-- Assignment --
When copying the entries below, leave out every picture and keep the rest exact.

-- Records drawn from a dataset --
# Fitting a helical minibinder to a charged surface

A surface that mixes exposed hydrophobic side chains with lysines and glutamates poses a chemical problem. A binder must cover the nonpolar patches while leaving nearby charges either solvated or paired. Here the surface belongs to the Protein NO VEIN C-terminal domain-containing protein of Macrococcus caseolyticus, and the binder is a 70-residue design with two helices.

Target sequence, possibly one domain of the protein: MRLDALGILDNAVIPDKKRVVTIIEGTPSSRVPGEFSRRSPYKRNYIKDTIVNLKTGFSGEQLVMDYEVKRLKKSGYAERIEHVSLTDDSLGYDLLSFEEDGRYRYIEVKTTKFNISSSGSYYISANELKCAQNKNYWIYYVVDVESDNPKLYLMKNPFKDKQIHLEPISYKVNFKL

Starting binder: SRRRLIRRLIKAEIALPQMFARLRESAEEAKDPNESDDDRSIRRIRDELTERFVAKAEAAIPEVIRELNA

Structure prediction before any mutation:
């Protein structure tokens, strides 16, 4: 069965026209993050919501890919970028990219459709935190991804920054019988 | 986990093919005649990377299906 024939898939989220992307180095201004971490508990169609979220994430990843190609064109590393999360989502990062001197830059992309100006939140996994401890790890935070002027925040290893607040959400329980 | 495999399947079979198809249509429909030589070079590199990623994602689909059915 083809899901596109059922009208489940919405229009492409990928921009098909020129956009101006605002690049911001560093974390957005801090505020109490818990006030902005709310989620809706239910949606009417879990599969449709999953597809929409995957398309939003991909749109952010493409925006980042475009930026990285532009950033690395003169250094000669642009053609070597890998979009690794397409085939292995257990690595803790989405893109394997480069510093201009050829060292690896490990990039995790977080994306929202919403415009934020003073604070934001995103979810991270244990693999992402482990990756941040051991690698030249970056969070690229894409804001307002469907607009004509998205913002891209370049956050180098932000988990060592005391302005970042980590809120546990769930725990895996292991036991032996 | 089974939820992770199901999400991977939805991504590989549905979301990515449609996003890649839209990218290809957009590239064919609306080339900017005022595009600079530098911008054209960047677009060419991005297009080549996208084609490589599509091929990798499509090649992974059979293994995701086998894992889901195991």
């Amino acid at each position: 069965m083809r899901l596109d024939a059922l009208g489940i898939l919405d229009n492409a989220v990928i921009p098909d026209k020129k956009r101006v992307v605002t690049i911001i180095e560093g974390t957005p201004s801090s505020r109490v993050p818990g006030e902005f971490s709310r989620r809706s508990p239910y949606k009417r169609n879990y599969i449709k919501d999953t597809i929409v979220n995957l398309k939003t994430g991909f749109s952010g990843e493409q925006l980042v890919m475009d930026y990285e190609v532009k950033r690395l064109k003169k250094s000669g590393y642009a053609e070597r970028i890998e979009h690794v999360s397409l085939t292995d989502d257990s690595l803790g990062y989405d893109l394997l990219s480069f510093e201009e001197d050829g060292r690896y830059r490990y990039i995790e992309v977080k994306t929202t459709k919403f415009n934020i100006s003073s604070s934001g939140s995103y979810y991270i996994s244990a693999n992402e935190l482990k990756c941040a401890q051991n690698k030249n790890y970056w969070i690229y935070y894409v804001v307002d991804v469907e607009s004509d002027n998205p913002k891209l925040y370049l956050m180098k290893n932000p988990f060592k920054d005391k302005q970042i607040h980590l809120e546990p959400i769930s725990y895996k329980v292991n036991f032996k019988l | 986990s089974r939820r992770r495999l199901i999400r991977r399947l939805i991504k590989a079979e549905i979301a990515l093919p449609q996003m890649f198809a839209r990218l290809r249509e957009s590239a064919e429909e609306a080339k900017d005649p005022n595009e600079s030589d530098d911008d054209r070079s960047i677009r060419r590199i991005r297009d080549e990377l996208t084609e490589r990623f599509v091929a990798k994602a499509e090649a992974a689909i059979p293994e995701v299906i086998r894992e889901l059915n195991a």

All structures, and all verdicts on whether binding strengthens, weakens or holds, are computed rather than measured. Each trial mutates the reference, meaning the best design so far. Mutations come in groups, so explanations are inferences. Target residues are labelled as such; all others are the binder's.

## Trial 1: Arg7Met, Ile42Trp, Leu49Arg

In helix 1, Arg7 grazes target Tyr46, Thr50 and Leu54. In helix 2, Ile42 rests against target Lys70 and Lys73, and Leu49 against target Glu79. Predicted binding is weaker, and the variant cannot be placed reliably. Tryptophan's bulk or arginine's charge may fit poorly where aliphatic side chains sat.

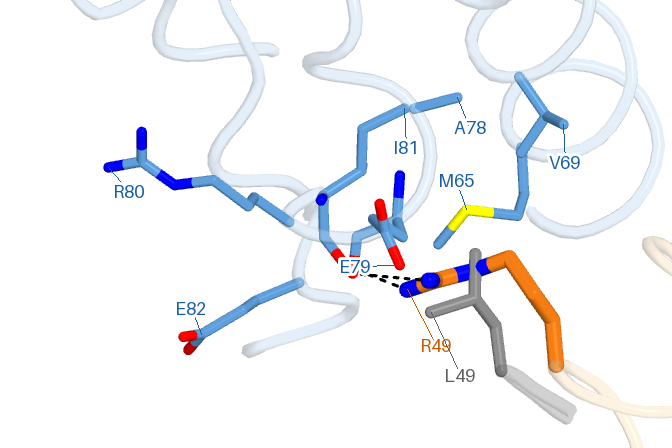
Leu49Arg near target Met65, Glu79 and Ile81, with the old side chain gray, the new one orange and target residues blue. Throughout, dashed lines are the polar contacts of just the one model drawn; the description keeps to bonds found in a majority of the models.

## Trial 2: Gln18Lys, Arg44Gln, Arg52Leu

-- Output of the task --
# Fitting a helical minibinder to a charged surface

A surface that mixes exposed hydrophobic side chains with lysines and glutamates poses a chemical problem. A binder must cover the nonpolar patches while leaving nearby charges either solvated or paired. Here the surface belongs to the Protein NO VEIN C-terminal domain-containing protein of Macrococcus caseolyticus, and the binder is a 70-residue design with two helices.

Target sequence, possibly one domain of the protein: MRLDALGILDNAVIPDKKRVVTIIEGTPSSRVPGEFSRRSPYKRNYIKDTIVNLKTGFSGEQLVMDYEVKRLKKSGYAERIEHVSLTDDSLGYDLLSFEEDGRYRYIEVKTTKFNISSSGSYYISANELKCAQNKNYWIYYVVDVESDNPKLYLMKNPFKDKQIHLEPISYKVNFKL

Starting binder: SRRRLIRRLIKAEIALPQMFARLRESAEEAKDPNESDDDRSIRRIRDELTERFVAKAEAAIPEVIRELNA

Structure prediction before any mutation:
């Protein structure tokens, strides 16, 4: 069965026209993050919501890919970028990219459709935190991804920054019988 | 986990093919005649990377299906 024939898939989220992307180095201004971490508990169609979220994430990843190609064109590393999360989502990062001197830059992309100006939140996994401890790890935070002027925040290893607040959400329980 | 495999399947079979198809249509429909030589070079590199990623994602689909059915 083809899901596109059922009208489940919405229009492409990928921009098909020129956009101006605002690049911001560093974390957005801090505020109490818990006030902005709310989620809706239910949606009417879990599969449709999953597809929409995957398309939003991909749109952010493409925006980042475009930026990285532009950033690395003169250094000669642009053609070597890998979009690794397409085939292995257990690595803790989405893109394997480069510093201009050829060292690896490990990039995790977080994306929202919403415009934020003073604070934001995103979810991270244990693999992402482990990756941040051991690698030249970056969070690229894409804001307002469907607009004509998205913002891209370049956050180098932000988990060592005391302005970042980590809120546990769930725990895996292991036991032996 | 089974939820992770199901999400991977939805991504590989549905979301990515449609996003890649839209990218290809957009590239064919609306080339900017005022595009600079530098911008054209960047677009060419991005297009080549996208084609490589599509091929990798499509090649992974059979293994995701086998894992889901195991």
């Amino acid at each position: 069965m083809r899901l596109d024939a059922l009208g489940i898939l919405d229009n492409a989220v990928i921009p098909d026209k020129k956009r101006v992307v605002t690049i911001i180095e560093g974390t957005p201004s801090s505020r109490v993050p818990g006030e902005f971490s709310r989620r809706s508990p239910y949606k009417r169609n879990y599969i449709k919501d999953t597809i929409v979220n995957l398309k939003t994430g991909f749109s952010g990843e493409q925006l980042v890919m475009d930026y990285e190609v532009k950033r690395l064109k003169k250094s000669g590393y642009a053609e070597r970028i890998e979009h690794v999360s397409l085939t292995d989502d257990s690595l803790g990062y989405d893109l394997l990219s480069f510093e201009e001197d050829g060292r690896y830059r490990y990039i995790e992309v977080k994306t929202t459709k919403f415009n934020i100006s003073s604070s934001g939140s995103y979810y991270i996994s244990a693999n992402e935190l482990k990756c941040a401890q051991n690698k030249n790890y970056w969070i690229y935070y894409v804001v307002d991804v469907e607009s004509d002027n998205p913002k891209l925040y370049l956050m180098k290893n932000p988990f060592k920054d005391k302005q970042i607040h980590l809120e546990p959400i769930s725990y895996k329980v292991n036991f032996k019988l | 986990s089974r939820r992770r495999l199901i999400r991977r399947l939805i991504k590989a079979e549905i979301a990515l093919p449609q996003m890649f198809a839209r990218l290809r249509e957009s590239a064919e429909e609306a080339k900017d005649p005022n595009e600079s030589d530098d911008d054209r070079s960047i677009r060419r590199i991005r297009d080549e990377l996208t084609e490589r990623f599509v091929a990798k994602a499509e090649a992974a689909i059979p293994e995701v299906i086998r894992e889901l059915n195991a």

All structures, and all verdicts on whether binding strengthens, weakens or holds, are computed rather than measured. Each trial mutates the reference, meaning the best design so far. Mutations come in groups, so explanations are inferences. Target residues are labelled as such; all others are the binder's.

## Trial 1: Arg7Met, Ile42Trp, Leu49Arg

In helix 1, Arg7 grazes target Tyr46, Thr50 and Leu54. In helix 2, Ile42 rests against target Lys70 and Lys73, and Leu49 against target Glu79. Predicted binding is weaker, and the variant cannot be placed reliably. Tryptophan's bulk or arginine's charge may fit poorly where aliphatic side chains sat.

Leu49Arg near target Met65, Glu79 and Ile81, with the old side chain gray, the new one orange and target residues blue. Throughout, dashed lines are the polar contacts of just the one model drawn; the description keeps to bonds found in a majority of the models.

## Trial 2: Gln18Lys, Arg44Gln, Arg52Leu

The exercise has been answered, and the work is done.